命の危機でも「人工中絶拒否」米国の痛ましい現実 共和党支持者中心に人工中絶反対の流れが加速
しかも2022年6月にはアメリカの連邦最高裁が、「中絶は憲法で認められた女性の権利」であるとする1973年の「ロー対ウェイド判決」を覆してしまい、世界中を驚かせたことは記憶に新しい。
決して喜ばしくない形で、この映画がタイムリーな題材となってしまったわけだが、性別によって、生まれた環境によって、なぜ人としての権利に違いが生じるのだろうか。
本作のメガホンをとったフィリス・ナジー監督に話を聞いた。ちなみにナジー監督は映画『キャロル』の脚本家として知られ、本作が長編映画としての監督デビュー作となる。
――本作に登場する「ジェーン」は実在した団体で、人工妊娠中絶が違法だった1960年代後半から70年代初頭にかけて、推定1万2000人の中絶を手助けしたと言われていますが、これが実話であることに驚きました。これはアメリカでは有名な事実なのでしょうか?
「ジェーン」は映画にも描かれていた通り、秘密裏に行われていた活動なのでそれほど社会的に広く知られていませんでした。やはり、2022年に最高裁の判決で、ロー対ウェイド判決が覆されてからは、いろいろなドキュメンタリーでも描かれるようになり、今ではより多くの人に知られる事実となりました。
映画が社会に追いついてしまった
――この企画を準備していたときに、投資家からいい返事が返ってこなかったり、同じ考えを持つ人たちからも「ちょっとこれに参加するのは厳しい」というような声があったと聞きました。この題材に対してタブーのような雰囲気がアメリカでもあったということなのでしょうか?
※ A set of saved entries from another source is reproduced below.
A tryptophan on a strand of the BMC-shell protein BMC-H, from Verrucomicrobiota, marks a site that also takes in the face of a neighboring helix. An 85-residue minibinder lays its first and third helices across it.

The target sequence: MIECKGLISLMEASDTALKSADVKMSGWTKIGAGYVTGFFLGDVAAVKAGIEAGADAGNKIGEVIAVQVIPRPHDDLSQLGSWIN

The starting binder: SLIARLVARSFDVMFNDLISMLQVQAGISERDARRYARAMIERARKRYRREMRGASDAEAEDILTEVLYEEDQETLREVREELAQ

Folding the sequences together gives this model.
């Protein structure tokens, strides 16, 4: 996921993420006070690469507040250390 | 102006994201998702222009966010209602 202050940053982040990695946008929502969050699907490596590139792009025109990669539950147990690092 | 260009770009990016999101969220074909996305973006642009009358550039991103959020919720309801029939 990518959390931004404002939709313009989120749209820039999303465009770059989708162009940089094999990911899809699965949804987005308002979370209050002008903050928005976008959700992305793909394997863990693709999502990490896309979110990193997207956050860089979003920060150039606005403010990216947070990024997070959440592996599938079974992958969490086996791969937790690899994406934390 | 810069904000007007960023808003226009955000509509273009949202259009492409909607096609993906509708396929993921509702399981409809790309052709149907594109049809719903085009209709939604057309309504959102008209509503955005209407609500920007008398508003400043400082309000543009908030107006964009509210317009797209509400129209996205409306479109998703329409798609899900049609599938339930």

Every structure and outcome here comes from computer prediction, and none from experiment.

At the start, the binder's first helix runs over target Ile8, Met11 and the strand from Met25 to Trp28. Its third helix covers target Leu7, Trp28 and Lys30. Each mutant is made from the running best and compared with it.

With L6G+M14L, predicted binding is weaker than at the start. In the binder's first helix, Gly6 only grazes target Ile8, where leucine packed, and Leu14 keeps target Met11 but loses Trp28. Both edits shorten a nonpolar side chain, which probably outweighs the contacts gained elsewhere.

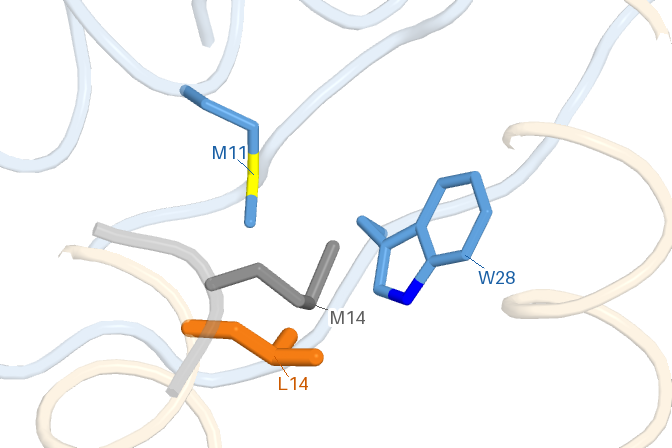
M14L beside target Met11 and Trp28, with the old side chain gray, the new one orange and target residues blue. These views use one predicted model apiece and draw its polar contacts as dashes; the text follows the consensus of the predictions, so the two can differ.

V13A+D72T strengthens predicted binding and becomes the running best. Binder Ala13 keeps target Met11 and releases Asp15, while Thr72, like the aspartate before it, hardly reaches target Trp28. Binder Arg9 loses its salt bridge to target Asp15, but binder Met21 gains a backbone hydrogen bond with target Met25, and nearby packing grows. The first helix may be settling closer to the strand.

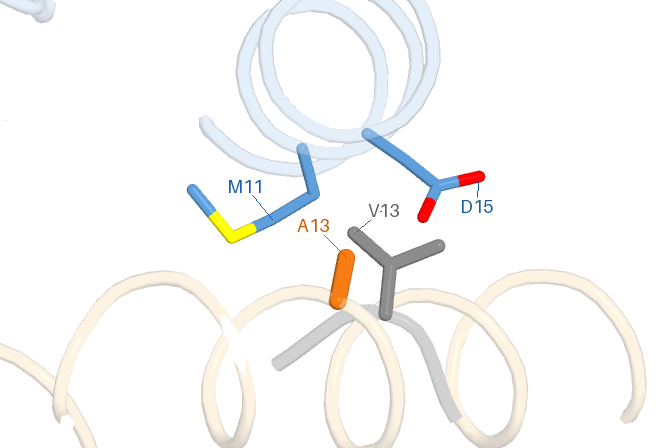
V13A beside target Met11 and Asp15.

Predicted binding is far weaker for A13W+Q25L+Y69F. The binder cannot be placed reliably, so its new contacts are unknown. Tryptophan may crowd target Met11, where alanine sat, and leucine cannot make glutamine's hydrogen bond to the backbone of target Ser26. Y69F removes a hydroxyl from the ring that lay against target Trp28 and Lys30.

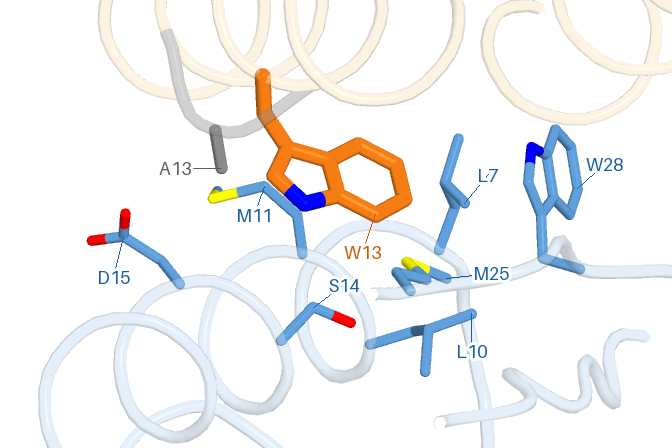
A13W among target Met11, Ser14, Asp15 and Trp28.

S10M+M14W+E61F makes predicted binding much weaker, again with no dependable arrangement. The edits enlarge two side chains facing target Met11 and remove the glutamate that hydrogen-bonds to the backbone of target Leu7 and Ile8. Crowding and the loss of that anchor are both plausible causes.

今でこそ、最高裁がロー対ウェイド判決を覆したことによって、この中絶問題にも注目が集まっているのですが、実はこの企画が始まったときはそこまで差し迫った感じではなかったんです。
われわれ女性が持っている権利も、別に剥奪されるわけがないし、そんなに差し迫った問題じゃないんじゃないか、と楽観視されていたんです。今だったらよりつくりやすい環境にはあると思うのですが、どちらにしても完成にこぎつけることができて本当によかったと思います。
というのも、例えば日本でもニュースが入っているかもしれませんが、アラバマ州とかでは共和党の支持者が多い州ということで、中絶を原則禁止する法案が可決されています。
今では体外受精で使うための受精卵を凍結保存した「凍結胚」までも子どもとして認めるという判決が下されてしまいました。だからむしろこの映画で描かれている社会情勢というのは、まだまだおとなしいほうなんじゃないかなと思っています。そういう意味で、この映画が社会に追いついてしまったという感じがしています。